Input data:
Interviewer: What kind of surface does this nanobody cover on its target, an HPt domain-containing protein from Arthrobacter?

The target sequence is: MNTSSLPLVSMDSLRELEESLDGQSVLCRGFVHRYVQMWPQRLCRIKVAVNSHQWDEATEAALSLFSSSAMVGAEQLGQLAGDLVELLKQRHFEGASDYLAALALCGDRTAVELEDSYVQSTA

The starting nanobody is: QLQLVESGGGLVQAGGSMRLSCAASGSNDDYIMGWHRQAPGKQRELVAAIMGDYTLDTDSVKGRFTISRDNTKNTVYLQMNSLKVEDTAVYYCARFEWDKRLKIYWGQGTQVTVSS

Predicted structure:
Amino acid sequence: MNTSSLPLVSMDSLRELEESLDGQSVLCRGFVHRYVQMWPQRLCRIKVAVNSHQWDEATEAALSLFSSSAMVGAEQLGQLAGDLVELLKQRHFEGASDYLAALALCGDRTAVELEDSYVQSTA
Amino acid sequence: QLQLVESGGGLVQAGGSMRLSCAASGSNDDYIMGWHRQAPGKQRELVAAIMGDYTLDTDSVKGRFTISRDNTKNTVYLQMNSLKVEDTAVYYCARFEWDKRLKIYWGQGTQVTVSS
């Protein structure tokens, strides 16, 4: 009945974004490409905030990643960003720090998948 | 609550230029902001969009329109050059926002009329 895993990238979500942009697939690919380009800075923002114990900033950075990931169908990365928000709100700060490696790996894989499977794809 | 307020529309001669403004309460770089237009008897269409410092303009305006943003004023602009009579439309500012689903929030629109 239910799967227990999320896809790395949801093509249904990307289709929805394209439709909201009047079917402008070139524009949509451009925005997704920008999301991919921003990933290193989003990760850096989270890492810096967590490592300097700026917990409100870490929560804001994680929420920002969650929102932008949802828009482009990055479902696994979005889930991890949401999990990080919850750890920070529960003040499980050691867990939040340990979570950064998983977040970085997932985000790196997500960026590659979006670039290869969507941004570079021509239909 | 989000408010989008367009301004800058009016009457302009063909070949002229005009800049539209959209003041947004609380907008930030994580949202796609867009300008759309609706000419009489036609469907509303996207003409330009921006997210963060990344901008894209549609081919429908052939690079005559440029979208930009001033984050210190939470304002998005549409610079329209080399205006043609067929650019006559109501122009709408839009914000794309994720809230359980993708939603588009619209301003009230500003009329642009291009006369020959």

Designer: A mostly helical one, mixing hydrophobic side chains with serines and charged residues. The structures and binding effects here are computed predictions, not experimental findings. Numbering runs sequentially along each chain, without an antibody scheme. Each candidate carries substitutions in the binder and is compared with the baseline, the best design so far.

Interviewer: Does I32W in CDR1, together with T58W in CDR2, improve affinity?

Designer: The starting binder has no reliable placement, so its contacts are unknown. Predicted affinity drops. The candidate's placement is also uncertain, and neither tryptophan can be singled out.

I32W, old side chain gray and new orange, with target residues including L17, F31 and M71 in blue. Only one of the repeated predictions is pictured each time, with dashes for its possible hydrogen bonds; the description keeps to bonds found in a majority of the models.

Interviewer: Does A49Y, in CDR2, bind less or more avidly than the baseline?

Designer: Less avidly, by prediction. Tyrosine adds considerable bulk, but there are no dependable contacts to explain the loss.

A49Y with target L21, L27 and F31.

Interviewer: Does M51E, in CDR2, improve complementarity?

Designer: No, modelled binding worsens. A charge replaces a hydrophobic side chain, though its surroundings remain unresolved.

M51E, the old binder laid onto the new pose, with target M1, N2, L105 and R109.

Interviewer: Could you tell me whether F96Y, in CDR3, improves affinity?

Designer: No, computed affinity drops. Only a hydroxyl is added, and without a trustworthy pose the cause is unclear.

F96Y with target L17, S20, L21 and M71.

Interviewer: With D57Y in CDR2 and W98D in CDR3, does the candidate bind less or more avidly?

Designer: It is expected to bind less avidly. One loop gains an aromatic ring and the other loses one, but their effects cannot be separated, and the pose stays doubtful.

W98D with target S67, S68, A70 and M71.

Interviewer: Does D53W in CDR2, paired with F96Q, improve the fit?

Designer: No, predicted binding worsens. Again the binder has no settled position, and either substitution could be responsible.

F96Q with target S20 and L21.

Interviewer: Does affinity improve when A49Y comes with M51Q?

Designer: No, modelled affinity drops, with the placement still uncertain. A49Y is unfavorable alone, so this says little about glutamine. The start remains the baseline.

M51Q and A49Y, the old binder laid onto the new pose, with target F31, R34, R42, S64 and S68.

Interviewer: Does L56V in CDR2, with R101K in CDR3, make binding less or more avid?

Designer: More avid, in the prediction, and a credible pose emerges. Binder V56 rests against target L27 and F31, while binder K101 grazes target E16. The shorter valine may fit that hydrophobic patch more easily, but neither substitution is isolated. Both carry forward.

Exercise brief:
Scan the material for the string "MNTSSLPLVSMDSLRELEESLDGQSVLCRGFVHRYVQMWPQRLCRIKVAVNSHQWDEATEAALSLFSSSAMVGAEQLGQLAGDLVELLKQRHFEGASDYLAALALCGDRTAVELEDSYVQSTA". Copy each line where it appears.

Response area:
The target sequence is: MNTSSLPLVSMDSLRELEESLDGQSVLCRGFVHRYVQMWPQRLCRIKVAVNSHQWDEATEAALSLFSSSAMVGAEQLGQLAGDLVELLKQRHFEGASDYLAALALCGDRTAVELEDSYVQSTA
Amino acid sequence: MNTSSLPLVSMDSLRELEESLDGQSVLCRGFVHRYVQMWPQRLCRIKVAVNSHQWDEATEAALSLFSSSAMVGAEQLGQLAGDLVELLKQRHFEGASDYLAALALCGDRTAVELEDSYVQSTA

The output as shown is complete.